What’s the right amount of reviews to do in a year? For my university’s annual performance review, I went through and counted how many I did last year, which included some grant and book proposals. I topped out around 40, which seemed like a high number to me.
How many is too many?
Is that actually a high number though? Perhaps that is just the price of seniority and being in the business for a good number of years. In my case, I get a lot of requests for reviews from journals outside political science, since I write on climate change impacts and water.
Is it fair?
We know that the reviewing processes is skewed and inequitable. Some people submit but won’t review much or at all and are regarded by journal editors as bad citizens. But most people simply do not get many review requests. Paul Djupe’s 2015 paper in PS found that my 40 reviews would be well above the norm:
At PhD-granting institutions, assistant professors averaged 5.5, associate professors averaged 7.0, and full professors averaged 8.3 in the past year; everyone else averaged just under 3 reviews a year.
Djupe, PS 2015
Last year, Djupe and his co-authors Amy Erica Smith and Anand Edward Sokhey, wrote a blog post here on the Duck noting that most scholars get few review requests and typically complete them, an average of five per year.
They also found some evidence, echoing a finding in the natural sciences, that some reviewers may be doing a lot of the reviewing:
At the same time, some social scientists do indeed receive a lot of requests. In both disciplines, the most sought-after decile of peer reviewers receives 20 or more requests per year. At the same time, some social scientists do indeed receive a lot of requests. In both disciplines, the most sought-after decile of peer reviewers receives 20 or more requests per year.
They found that in political science 16% of reviewers do half the reviews. While that might seem unfair, it might be because they are also submitting a lot.
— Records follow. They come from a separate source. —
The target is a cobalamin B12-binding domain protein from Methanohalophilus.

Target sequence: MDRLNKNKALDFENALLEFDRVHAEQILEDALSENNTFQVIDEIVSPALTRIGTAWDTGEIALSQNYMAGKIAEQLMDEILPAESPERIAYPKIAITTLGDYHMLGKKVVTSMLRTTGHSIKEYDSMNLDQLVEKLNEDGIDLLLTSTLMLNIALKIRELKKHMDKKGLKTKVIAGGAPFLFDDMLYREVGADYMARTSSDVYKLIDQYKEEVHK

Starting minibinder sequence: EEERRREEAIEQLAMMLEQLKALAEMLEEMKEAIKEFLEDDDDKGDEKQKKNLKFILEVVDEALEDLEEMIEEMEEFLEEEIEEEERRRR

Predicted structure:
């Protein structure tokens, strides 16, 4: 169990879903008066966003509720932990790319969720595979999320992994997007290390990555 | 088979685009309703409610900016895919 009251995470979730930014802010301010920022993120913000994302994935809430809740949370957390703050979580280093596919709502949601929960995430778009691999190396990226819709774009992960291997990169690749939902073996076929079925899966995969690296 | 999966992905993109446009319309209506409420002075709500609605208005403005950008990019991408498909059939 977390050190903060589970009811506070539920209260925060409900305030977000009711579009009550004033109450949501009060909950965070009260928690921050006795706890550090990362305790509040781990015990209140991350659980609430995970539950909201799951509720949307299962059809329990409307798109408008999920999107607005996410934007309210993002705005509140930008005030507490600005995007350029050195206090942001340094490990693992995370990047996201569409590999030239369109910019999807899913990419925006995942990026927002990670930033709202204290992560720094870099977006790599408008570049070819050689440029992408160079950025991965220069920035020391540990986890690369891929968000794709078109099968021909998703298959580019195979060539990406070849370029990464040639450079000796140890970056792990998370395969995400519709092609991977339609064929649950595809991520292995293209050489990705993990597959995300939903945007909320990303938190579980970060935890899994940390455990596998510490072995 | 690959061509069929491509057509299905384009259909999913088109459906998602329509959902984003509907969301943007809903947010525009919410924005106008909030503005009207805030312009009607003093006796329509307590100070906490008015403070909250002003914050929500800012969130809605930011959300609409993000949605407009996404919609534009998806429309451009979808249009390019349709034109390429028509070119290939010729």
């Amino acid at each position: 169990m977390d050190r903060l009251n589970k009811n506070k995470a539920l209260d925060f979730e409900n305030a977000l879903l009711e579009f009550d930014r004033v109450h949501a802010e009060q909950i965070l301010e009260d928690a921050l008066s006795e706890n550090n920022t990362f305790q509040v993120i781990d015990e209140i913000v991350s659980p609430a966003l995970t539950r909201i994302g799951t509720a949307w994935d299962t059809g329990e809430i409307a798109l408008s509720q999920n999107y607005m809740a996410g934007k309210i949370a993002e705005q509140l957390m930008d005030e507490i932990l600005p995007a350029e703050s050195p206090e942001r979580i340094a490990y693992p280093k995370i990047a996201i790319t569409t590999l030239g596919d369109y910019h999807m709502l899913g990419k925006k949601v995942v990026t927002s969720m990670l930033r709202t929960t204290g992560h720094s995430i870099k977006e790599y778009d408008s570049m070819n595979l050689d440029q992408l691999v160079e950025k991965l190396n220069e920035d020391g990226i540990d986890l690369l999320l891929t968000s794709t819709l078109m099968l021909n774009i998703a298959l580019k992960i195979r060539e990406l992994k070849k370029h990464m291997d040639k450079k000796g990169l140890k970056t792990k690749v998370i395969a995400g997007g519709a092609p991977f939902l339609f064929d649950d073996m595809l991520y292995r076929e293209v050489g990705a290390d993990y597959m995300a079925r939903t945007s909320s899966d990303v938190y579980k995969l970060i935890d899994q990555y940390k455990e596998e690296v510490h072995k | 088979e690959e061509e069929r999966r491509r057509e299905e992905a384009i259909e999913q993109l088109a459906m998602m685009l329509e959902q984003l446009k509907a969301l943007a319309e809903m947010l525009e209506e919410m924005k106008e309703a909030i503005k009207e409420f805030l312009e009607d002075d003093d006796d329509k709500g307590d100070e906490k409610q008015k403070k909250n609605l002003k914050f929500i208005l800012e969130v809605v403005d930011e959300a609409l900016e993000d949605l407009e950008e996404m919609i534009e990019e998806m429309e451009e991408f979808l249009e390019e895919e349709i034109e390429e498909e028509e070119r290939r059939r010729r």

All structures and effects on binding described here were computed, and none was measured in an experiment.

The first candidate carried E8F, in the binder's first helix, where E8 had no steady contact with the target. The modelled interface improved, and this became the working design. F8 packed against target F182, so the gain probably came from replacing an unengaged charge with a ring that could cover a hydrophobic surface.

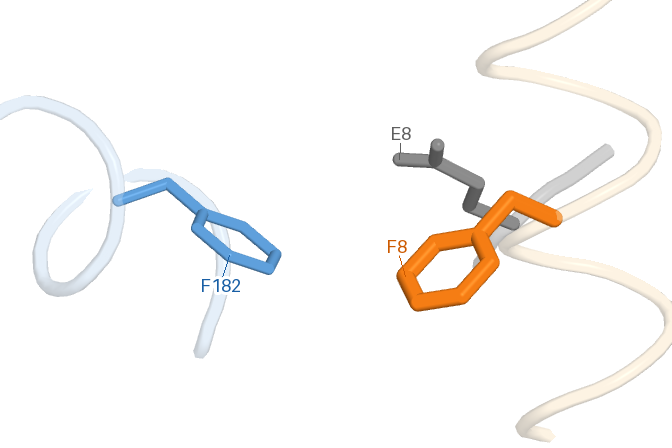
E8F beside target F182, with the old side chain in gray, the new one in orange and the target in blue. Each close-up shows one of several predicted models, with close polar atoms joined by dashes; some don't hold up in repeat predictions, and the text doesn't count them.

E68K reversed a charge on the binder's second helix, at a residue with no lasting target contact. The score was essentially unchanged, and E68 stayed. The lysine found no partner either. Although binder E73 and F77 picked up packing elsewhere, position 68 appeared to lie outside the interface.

You also have to reflect on what your debt to other reviewers is, something also discussed in the Djupe et al. post.
For every piece you submit, you owe something back to the system. Perhaps the most predatory authors are those that submit a lot but don’t review. Djupe’s evidence suggests that this happens but a good chunk of productive scholars are also menschen when it comes to reviewing.
I have had discussions with colleagues that suggest different rules of thumb. One is 3 reviews for every 1 journal article you submit, on the premise that every article you write typically generates about three reviews. In response, some folks have raised the question of co-authored papers, suggesting that perhaps you don’t need to review as many papers per submission since that journal submission N is shared with other authors.
I asked my wife who is an Americanist what her rubric was. In her circle, she said the norm was 3 per month, which sounded like more or less what I had done last year but also an obscenely high rate of reviews. It made me wonder whether articles in her field were shorter than in international relations.
Is it sustainable?
All of this discussion raised a different question for me about the sustainability of this practice. We’re all doing most of these reviews for free, save for the occasional $100 or value in books you get from presses for reviewing for them.
Journals and presses then turn around and use the fruits of our labor to put up academic work behind a paywall, which also seems like a model that might increasingly generate pushback from academics given the proliferation of journals and submissions. That said, open access journals don’t seem like they have a sustainable business model either.
The Publons system, which tracks how many reviews you do, is a sort of social credit system and seeks to create a way to formally recognize the role of peer reviewers.
Dan’s tweet generated an interesting exchange with Djupe who had a far more favorable take on the enterprise. For Dan, Publons seems like another way for publishers to surveil the political science community in a business that does not compensate reviewers for their time.
The back and forth with Nexon and Djupe also includes interventions by Paul Musgrave who noted that he’s using Publons to keep track of everything as he wends his way towards tenure review. I do that informally by just counting the reviews that I wrote in a single folder. Do I need Publons for that?
Maybe my Publons profile will allow me to go straight to the good place in the after life…
Me
My initial reaction is that the formal metrification of everything could have unintended consequences. For example, I’m a deputy assistant editor at a journal where we’ve been asked to rate the quality of reviews. I suppose that evaluation process goes both ways like an Uber ride, and maybe there is some value of tracking really bad reviewers like the recent review we received that was a single sentence. We probably won’t ask that person to review again. I just am not sure how great it is to make it easy for the publishers to track all this information about me, when it is all free labor for them.
I think the more prosaic concern I have with Publons (having invested zero time in trying to figure out the process) is what value does it offer?
The value add (and maybe the site has that functionality already) would be something more efficient than ORCID to allow me to log in to all these reviewing sites without having to try to remember a proliferation of passwords.
In the meantime, I’ve got another email with a request for review while writing this post. Back to the grind.